### [Work request]
Which lines run from the line with "A: A much stronger" to the end of the entries? Write out exactly those, leaving out the pictures.
..........
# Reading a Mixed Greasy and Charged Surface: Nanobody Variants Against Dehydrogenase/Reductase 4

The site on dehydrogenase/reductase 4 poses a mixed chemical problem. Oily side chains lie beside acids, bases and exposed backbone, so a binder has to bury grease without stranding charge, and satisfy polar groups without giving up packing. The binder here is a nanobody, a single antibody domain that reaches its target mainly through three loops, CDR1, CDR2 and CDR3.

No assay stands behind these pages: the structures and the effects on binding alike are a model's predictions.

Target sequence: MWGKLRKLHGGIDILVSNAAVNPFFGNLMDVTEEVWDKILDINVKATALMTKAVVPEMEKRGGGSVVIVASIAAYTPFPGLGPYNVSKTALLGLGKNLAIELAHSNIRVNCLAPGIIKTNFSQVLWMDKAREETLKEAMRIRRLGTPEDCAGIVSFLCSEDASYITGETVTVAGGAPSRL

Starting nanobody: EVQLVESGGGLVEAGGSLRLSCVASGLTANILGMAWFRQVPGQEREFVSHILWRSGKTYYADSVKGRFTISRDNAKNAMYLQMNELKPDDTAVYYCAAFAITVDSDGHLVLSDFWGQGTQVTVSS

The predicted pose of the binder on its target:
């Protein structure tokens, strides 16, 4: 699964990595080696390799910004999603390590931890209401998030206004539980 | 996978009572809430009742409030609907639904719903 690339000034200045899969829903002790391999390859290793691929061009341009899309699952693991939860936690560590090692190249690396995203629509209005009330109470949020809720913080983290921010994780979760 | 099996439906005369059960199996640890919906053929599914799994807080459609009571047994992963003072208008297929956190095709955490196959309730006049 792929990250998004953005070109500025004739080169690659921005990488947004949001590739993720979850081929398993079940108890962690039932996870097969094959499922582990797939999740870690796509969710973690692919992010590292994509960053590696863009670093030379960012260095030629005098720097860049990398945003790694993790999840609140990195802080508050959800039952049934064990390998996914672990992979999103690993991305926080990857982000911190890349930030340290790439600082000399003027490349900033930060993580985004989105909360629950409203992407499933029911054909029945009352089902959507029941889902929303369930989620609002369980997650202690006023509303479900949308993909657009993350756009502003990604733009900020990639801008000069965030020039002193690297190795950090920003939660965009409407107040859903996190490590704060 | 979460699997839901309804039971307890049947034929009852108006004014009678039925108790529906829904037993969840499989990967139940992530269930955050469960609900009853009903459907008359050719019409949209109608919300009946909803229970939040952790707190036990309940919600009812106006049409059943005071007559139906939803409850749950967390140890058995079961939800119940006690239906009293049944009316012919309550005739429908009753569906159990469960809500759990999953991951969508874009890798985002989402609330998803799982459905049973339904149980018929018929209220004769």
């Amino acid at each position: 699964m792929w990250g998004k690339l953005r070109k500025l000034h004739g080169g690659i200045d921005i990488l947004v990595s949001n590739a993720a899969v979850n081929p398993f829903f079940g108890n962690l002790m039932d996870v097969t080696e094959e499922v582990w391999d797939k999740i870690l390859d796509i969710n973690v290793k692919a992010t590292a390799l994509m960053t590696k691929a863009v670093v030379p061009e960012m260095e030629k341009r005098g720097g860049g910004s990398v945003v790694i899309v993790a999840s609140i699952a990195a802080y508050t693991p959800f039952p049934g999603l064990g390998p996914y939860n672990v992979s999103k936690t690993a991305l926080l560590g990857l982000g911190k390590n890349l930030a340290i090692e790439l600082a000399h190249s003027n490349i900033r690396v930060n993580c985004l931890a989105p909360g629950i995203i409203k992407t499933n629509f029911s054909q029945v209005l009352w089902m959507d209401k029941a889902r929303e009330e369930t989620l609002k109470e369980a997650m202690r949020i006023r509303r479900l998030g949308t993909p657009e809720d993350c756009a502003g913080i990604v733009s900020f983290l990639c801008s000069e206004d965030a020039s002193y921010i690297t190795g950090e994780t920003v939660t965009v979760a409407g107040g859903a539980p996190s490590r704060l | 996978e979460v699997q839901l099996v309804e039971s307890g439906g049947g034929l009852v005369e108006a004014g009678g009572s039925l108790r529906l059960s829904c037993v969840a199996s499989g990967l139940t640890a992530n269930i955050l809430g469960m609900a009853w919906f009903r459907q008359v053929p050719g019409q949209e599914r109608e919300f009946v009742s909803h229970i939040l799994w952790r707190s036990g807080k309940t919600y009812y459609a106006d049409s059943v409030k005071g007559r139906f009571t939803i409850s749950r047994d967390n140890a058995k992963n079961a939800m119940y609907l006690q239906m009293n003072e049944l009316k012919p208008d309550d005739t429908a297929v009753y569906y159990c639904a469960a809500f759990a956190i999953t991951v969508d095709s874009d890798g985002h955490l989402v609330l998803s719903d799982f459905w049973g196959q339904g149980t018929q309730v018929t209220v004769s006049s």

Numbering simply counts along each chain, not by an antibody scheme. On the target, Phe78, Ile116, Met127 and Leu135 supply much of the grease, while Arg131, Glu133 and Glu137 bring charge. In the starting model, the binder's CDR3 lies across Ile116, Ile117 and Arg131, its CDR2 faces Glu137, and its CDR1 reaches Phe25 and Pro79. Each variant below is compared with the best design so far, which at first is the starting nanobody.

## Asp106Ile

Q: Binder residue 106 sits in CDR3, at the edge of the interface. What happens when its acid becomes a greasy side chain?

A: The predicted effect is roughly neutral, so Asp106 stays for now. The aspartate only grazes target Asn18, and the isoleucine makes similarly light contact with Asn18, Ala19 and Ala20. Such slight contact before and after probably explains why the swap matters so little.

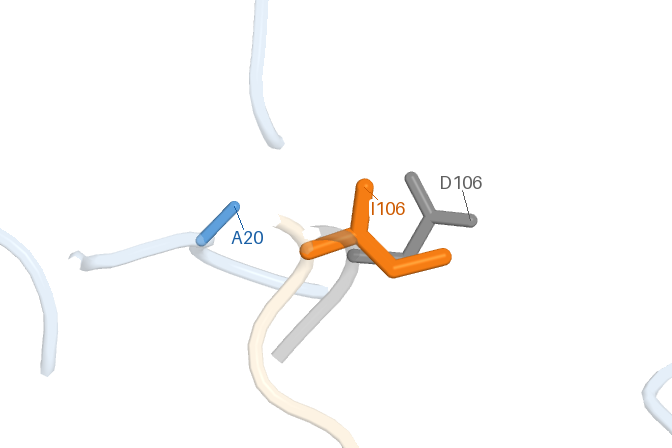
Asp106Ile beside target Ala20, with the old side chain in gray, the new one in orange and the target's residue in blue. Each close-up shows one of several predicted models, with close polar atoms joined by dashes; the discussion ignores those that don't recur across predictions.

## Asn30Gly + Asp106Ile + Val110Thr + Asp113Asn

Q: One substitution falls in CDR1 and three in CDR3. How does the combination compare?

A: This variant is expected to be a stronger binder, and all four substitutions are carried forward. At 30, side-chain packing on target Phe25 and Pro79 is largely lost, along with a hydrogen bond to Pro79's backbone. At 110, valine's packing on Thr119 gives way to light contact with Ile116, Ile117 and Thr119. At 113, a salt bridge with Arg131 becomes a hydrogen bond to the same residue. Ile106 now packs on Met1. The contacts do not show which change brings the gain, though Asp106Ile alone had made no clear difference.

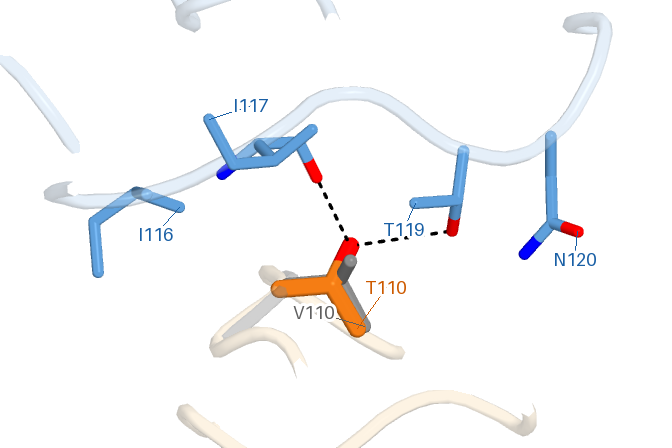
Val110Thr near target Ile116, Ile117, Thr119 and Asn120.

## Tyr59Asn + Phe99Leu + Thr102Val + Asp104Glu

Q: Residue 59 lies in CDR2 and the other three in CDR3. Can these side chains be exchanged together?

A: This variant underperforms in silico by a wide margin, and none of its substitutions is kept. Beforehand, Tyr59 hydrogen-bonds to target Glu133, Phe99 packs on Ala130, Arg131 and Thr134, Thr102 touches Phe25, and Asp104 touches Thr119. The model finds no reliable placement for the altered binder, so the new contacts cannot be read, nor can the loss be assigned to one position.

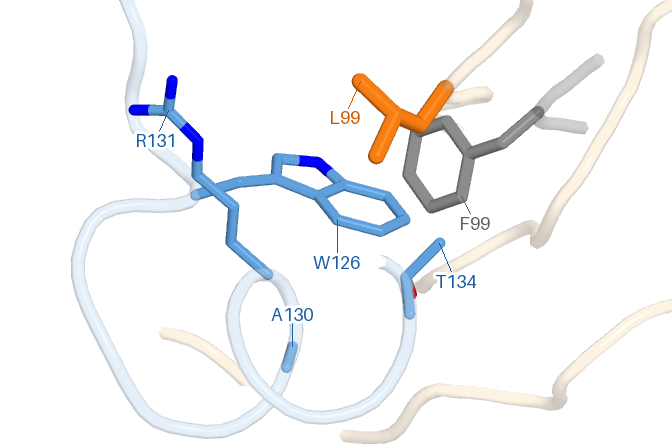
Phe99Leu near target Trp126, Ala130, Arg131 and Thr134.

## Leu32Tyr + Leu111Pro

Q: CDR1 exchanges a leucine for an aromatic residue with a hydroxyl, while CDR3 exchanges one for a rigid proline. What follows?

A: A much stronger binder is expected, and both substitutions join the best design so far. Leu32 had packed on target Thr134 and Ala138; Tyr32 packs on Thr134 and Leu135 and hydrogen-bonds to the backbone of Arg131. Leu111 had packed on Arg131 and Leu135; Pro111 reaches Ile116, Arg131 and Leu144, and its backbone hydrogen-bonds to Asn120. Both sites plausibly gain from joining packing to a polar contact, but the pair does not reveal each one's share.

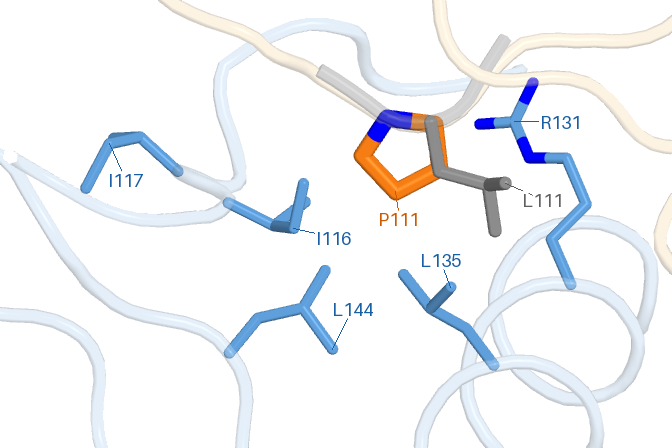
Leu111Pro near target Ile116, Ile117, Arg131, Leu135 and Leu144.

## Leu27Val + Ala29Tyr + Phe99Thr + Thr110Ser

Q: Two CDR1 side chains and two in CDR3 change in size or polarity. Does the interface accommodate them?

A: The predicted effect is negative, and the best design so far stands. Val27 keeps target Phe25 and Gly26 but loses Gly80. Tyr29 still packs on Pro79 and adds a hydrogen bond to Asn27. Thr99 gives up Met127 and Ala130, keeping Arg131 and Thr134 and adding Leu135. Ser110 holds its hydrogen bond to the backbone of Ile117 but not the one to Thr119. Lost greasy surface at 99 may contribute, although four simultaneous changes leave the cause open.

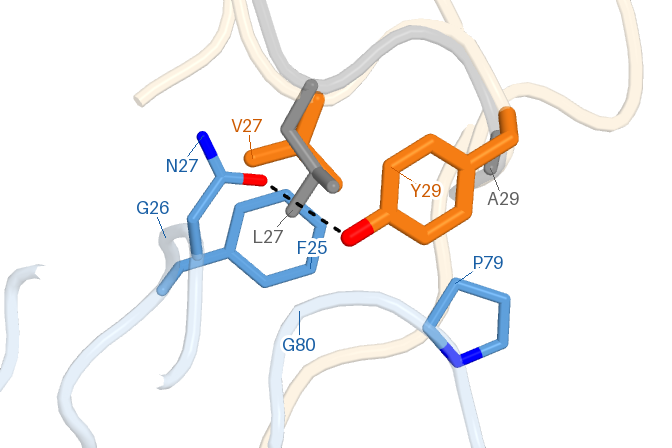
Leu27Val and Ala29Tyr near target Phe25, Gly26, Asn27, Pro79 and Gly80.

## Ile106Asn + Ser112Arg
..........
### [Solution for this task]
A: A much stronger binder is expected, and both substitutions join the best design so far. Leu32 had packed on target Thr134 and Ala138; Tyr32 packs on Thr134 and Leu135 and hydrogen-bonds to the backbone of Arg131. Leu111 had packed on Arg131 and Leu135; Pro111 reaches Ile116, Arg131 and Leu144, and its backbone hydrogen-bonds to Asn120. Both sites plausibly gain from joining packing to a polar contact, but the pair does not reveal each one's share.

Leu111Pro near target Ile116, Ile117, Arg131, Leu135 and Leu144.

## Leu27Val + Ala29Tyr + Phe99Thr + Thr110Ser

Q: Two CDR1 side chains and two in CDR3 change in size or polarity. Does the interface accommodate them?

A: The predicted effect is negative, and the best design so far stands. Val27 keeps target Phe25 and Gly26 but loses Gly80. Tyr29 still packs on Pro79 and adds a hydrogen bond to Asn27. Thr99 gives up Met127 and Ala130, keeping Arg131 and Thr134 and adding Leu135. Ser110 holds its hydrogen bond to the backbone of Ile117 but not the one to Thr119. Lost greasy surface at 99 may contribute, although four simultaneous changes leave the cause open.

Leu27Val and Ala29Tyr near target Phe25, Gly26, Asn27, Pro79 and Gly80.

## Ile106Asn + Ser112Arg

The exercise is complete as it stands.